Pour mener son analyse, cet ouvrage jongle avec des concepts parfois compliqués à saisir. Il s'agit de démonter le mécanisme de la pensée et de l'intelligence à la fois individuelle et collective pour isoler les rouages qui régissent le fonctionnement de notre cerveau, et ce de manière complètement inconsciente. C'est toute une machinerie invisible et silencieuse qui tourne en permanence. Elle classe, analyse et déduit des centaines d'informations à chaque seconde. Il convient de comprendre comment ces dernières sont traitées, ce qui implique une réelle gymnastique mentale. Par analogie, en nous levant, nous ne réfléchissons pas à la manière de répartir notre poids ou à la puissance musculaire nécessaire. Notre ordinateur central déclenche une série de sous-programmes qui s’exécutent en arrière-plan pour répondre à un ordre simple. Rendre ces procédés intelligibles est donc un véritable défi. L'exercice de vulgarisation de Joseph Béhé n'en est que plus méritoire.

Son adaptation repose sur deux axes : introduire une narration pour rendre le sujet plus dynamique et proposer une représentation visuelle accessible à des idées et hypothèses abstraites.

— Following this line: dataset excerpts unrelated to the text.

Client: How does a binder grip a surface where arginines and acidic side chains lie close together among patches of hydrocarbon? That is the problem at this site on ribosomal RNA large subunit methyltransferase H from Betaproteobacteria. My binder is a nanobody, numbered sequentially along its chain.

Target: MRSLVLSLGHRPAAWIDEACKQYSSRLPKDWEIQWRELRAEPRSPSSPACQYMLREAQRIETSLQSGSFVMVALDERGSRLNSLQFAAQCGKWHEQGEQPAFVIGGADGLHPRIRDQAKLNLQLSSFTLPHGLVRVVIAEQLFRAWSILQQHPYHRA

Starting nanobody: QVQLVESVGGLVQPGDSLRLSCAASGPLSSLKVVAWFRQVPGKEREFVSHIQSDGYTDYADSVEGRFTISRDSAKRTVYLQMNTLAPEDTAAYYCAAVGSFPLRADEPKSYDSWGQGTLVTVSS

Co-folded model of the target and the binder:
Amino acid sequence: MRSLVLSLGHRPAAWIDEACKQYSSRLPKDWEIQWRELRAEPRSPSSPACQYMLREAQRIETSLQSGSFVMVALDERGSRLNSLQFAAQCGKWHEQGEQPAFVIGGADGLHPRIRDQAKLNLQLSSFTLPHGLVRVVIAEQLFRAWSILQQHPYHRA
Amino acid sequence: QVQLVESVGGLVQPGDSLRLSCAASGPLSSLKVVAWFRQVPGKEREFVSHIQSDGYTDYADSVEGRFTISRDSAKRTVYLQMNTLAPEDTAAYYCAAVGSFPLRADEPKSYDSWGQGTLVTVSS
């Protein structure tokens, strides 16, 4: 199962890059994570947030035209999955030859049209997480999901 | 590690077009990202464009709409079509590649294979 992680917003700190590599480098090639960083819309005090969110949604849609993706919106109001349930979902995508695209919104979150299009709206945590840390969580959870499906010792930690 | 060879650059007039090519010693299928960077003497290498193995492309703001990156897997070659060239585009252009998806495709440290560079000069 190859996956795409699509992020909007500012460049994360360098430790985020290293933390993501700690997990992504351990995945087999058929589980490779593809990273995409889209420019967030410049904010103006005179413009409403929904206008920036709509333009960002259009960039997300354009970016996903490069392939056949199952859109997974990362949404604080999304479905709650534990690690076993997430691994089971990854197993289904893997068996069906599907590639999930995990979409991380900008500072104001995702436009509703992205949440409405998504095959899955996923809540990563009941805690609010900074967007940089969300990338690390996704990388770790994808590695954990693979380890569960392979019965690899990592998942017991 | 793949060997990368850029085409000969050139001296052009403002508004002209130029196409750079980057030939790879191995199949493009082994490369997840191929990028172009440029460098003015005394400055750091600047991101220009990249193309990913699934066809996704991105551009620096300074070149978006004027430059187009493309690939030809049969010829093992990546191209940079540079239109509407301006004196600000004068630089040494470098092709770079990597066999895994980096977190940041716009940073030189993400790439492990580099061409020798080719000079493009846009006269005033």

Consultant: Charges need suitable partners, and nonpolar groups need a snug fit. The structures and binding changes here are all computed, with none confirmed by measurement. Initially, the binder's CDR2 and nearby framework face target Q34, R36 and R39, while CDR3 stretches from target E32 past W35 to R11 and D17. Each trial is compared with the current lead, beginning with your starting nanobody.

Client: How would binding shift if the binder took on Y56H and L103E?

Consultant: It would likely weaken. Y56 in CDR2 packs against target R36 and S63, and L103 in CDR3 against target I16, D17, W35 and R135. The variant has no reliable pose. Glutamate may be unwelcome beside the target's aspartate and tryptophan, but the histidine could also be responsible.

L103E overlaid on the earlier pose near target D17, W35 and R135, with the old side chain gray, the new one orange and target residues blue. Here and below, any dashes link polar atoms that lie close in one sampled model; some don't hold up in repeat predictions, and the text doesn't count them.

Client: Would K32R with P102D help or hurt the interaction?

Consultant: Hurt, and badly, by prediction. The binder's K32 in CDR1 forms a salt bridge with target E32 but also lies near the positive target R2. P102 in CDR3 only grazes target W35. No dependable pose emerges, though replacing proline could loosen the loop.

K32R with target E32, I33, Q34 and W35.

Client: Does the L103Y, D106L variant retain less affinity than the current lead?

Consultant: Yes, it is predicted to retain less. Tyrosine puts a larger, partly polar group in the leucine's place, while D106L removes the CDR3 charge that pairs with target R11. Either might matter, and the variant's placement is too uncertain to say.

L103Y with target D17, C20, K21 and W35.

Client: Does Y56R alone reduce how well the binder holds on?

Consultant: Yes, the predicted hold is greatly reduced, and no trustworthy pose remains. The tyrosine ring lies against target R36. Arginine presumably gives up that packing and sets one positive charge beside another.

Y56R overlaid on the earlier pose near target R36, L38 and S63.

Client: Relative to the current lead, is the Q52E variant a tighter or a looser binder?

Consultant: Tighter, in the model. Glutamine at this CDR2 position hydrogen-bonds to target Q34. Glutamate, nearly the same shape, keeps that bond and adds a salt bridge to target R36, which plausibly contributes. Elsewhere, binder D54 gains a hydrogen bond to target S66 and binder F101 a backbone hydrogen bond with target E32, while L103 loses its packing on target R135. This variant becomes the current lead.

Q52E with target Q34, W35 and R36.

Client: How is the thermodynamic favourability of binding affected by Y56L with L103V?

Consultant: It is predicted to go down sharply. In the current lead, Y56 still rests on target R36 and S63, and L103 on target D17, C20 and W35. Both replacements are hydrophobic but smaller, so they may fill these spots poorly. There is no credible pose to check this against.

Il applique tout d'abord un procédé classique qui repose sur une mise en situation "banale", à savoir une discussion ouverte entre Pascal Boyer et des amis. Il peut ainsi éviter l’écueil d'un discours magistral pour favoriser une forme de proximité et tirer profit de "candides" qui permettent de faire avancer la discussion avec fluidité. Mais le plus grand défi consistait à illustrer le propos très pointu de l'anthropologue. Le risque était d'alterner une succession de diaporamas indigestes (n'est pas Jens Harder qui veut) et de schémas dignes de la plus pénible présentation Powerpoint. Au contraire, il arrive toujours à trouver des solutions graphiques lisibles. Les mises en situation sont vivantes sans paraître forcées et ses passages didactiques atteignent leur but.

Et l'homme créa les dieux n'est pas une bande dessinée qui se dévore. Son propos est complexe et sa narration dense. Il faut parfois le laisser quelques jours de côté pour laisser décanter. Il ne faut pas hésiter à relire certains passages, revenir en arrière pour bien comprendre certains éléments ou les confronter au vu de nouvelles explications. Mais le sujet l'exige et, aussi ambitieuse que soit l'entreprise, force est de constater que l'auteur s'est donné les moyens de la mener à son terme. La masse de travail est impressionnante et le résultat est passionnant.